Items listed in a dataset:

___

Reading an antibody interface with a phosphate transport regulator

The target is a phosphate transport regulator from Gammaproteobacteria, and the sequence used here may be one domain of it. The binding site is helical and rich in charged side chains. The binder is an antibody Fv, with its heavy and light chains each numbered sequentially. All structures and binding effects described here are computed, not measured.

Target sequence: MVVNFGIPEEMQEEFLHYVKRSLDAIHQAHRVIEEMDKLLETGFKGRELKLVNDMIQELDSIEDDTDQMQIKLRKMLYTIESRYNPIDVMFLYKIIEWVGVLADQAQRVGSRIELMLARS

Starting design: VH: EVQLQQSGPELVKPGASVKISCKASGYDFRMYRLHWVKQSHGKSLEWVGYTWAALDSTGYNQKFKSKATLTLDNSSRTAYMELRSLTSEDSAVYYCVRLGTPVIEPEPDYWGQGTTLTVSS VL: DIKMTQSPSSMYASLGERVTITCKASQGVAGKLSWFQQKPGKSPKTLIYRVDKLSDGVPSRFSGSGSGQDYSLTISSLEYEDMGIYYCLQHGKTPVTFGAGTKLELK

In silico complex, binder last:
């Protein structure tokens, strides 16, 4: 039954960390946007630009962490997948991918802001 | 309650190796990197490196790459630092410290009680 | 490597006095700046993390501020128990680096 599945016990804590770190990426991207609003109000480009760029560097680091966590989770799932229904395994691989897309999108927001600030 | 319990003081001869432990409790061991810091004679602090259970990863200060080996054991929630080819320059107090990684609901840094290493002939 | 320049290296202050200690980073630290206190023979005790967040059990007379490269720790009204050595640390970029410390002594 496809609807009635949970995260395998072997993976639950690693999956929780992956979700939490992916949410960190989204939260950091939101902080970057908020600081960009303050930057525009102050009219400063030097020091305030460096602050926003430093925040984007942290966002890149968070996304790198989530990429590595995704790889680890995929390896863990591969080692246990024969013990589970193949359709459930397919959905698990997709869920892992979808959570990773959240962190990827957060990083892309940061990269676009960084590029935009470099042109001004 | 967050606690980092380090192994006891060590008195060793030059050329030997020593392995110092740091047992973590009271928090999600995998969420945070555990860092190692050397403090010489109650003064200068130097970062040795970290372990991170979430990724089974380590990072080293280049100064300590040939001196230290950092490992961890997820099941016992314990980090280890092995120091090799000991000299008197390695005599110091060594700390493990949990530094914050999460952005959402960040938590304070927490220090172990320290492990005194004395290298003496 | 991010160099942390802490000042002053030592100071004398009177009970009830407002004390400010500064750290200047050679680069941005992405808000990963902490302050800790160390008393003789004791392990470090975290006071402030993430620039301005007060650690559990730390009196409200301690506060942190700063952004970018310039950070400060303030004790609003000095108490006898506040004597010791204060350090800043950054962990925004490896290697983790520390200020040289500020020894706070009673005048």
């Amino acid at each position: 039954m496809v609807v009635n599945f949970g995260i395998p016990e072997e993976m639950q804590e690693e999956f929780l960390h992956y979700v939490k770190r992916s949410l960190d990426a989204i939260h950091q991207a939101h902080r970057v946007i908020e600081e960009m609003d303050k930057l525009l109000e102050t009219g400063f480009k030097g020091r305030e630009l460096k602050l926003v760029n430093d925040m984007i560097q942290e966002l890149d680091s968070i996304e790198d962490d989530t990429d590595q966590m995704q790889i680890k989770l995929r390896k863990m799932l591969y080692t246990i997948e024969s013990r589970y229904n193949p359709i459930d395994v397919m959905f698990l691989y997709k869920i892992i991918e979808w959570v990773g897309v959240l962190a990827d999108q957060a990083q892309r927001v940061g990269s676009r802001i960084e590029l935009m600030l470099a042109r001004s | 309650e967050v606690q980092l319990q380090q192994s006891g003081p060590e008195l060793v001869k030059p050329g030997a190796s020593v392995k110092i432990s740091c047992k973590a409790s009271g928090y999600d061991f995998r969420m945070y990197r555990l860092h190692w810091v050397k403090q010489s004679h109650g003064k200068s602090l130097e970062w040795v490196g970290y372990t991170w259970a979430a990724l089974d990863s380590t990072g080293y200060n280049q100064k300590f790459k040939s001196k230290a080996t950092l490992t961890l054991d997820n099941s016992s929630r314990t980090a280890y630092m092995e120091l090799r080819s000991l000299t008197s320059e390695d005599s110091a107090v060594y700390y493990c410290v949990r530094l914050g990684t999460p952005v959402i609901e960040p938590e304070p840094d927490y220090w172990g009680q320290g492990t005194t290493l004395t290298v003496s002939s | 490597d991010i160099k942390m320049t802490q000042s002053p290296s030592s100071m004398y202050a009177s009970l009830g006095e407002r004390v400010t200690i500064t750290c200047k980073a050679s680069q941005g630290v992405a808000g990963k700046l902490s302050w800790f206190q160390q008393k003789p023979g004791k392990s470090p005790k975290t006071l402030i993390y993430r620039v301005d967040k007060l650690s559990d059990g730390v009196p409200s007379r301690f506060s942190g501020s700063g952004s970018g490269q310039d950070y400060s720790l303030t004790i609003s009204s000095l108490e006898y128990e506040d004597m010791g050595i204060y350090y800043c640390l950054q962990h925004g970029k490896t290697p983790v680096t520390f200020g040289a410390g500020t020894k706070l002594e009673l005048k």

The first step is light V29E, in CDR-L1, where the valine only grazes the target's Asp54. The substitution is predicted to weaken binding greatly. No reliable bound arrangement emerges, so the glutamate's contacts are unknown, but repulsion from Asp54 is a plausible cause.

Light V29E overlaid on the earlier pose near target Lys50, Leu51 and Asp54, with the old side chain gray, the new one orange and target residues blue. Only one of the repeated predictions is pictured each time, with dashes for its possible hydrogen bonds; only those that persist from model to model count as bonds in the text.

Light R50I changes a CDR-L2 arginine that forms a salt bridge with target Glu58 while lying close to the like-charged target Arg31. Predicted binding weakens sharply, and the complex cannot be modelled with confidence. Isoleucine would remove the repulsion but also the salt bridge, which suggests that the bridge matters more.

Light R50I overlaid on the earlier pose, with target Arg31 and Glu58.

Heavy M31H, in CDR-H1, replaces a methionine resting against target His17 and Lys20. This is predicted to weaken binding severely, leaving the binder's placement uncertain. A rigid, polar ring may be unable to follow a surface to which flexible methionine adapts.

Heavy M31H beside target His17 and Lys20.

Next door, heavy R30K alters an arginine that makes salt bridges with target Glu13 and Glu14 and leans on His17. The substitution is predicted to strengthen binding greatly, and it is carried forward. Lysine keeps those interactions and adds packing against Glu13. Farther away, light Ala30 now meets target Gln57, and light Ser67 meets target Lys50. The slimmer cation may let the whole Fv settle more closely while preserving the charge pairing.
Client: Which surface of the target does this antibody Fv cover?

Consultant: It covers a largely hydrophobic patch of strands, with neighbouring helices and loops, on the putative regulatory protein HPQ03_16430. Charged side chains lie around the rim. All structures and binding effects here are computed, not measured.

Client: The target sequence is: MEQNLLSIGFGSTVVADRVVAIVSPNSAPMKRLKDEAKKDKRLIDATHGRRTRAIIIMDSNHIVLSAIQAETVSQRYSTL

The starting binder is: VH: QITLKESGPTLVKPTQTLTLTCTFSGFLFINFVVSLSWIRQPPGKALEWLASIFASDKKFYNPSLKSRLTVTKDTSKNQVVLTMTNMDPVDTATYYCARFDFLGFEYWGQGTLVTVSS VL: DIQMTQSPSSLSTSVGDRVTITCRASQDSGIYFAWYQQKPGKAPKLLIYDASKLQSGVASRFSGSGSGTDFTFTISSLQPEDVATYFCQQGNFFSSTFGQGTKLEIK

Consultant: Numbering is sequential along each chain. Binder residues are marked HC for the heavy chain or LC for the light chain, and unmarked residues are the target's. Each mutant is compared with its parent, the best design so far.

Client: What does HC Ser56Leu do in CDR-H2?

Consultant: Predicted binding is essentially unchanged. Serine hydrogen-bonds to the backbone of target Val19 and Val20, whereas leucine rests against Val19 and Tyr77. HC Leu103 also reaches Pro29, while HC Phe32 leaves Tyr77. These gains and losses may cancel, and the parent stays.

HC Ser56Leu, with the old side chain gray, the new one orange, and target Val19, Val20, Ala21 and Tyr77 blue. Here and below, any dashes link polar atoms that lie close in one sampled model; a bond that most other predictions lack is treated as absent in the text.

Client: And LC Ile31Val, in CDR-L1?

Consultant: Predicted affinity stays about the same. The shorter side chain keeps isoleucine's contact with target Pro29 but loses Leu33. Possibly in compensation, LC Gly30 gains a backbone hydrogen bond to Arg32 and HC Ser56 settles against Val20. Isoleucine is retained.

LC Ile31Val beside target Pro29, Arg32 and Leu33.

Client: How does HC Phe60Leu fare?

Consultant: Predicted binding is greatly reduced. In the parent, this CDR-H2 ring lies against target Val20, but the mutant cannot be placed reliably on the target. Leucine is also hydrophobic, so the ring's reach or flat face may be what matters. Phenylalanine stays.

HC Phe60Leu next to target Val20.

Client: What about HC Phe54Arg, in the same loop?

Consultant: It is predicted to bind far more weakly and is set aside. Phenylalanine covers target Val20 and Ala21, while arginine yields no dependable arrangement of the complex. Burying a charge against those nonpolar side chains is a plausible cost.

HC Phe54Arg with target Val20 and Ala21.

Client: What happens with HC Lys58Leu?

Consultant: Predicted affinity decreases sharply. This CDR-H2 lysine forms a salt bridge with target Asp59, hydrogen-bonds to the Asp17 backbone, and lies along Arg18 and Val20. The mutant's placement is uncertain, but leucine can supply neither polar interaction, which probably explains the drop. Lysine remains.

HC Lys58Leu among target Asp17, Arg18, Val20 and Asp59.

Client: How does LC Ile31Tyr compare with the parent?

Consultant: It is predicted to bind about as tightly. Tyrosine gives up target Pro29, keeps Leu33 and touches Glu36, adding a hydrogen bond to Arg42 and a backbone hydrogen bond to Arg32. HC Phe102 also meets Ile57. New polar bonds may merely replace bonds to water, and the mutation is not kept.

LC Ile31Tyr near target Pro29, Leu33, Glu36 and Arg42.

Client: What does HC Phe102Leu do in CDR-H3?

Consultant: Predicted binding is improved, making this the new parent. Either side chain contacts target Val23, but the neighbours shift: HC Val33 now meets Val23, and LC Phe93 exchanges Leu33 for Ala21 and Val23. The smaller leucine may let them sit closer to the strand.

___

Give back, verbatim, the lines from the top of the entries above through the line containing "In silico complex, binder".

Result of the task:
Reading an antibody interface with a phosphate transport regulator

The target is a phosphate transport regulator from Gammaproteobacteria, and the sequence used here may be one domain of it. The binding site is helical and rich in charged side chains. The binder is an antibody Fv, with its heavy and light chains each numbered sequentially. All structures and binding effects described here are computed, not measured.

Target sequence: MVVNFGIPEEMQEEFLHYVKRSLDAIHQAHRVIEEMDKLLETGFKGRELKLVNDMIQELDSIEDDTDQMQIKLRKMLYTIESRYNPIDVMFLYKIIEWVGVLADQAQRVGSRIELMLARS

Starting design: VH: EVQLQQSGPELVKPGASVKISCKASGYDFRMYRLHWVKQSHGKSLEWVGYTWAALDSTGYNQKFKSKATLTLDNSSRTAYMELRSLTSEDSAVYYCVRLGTPVIEPEPDYWGQGTTLTVSS VL: DIKMTQSPSSMYASLGERVTITCKASQGVAGKLSWFQQKPGKSPKTLIYRVDKLSDGVPSRFSGSGSGQDYSLTISSLEYEDMGIYYCLQHGKTPVTFGAGTKLELK

In silico complex, binder last:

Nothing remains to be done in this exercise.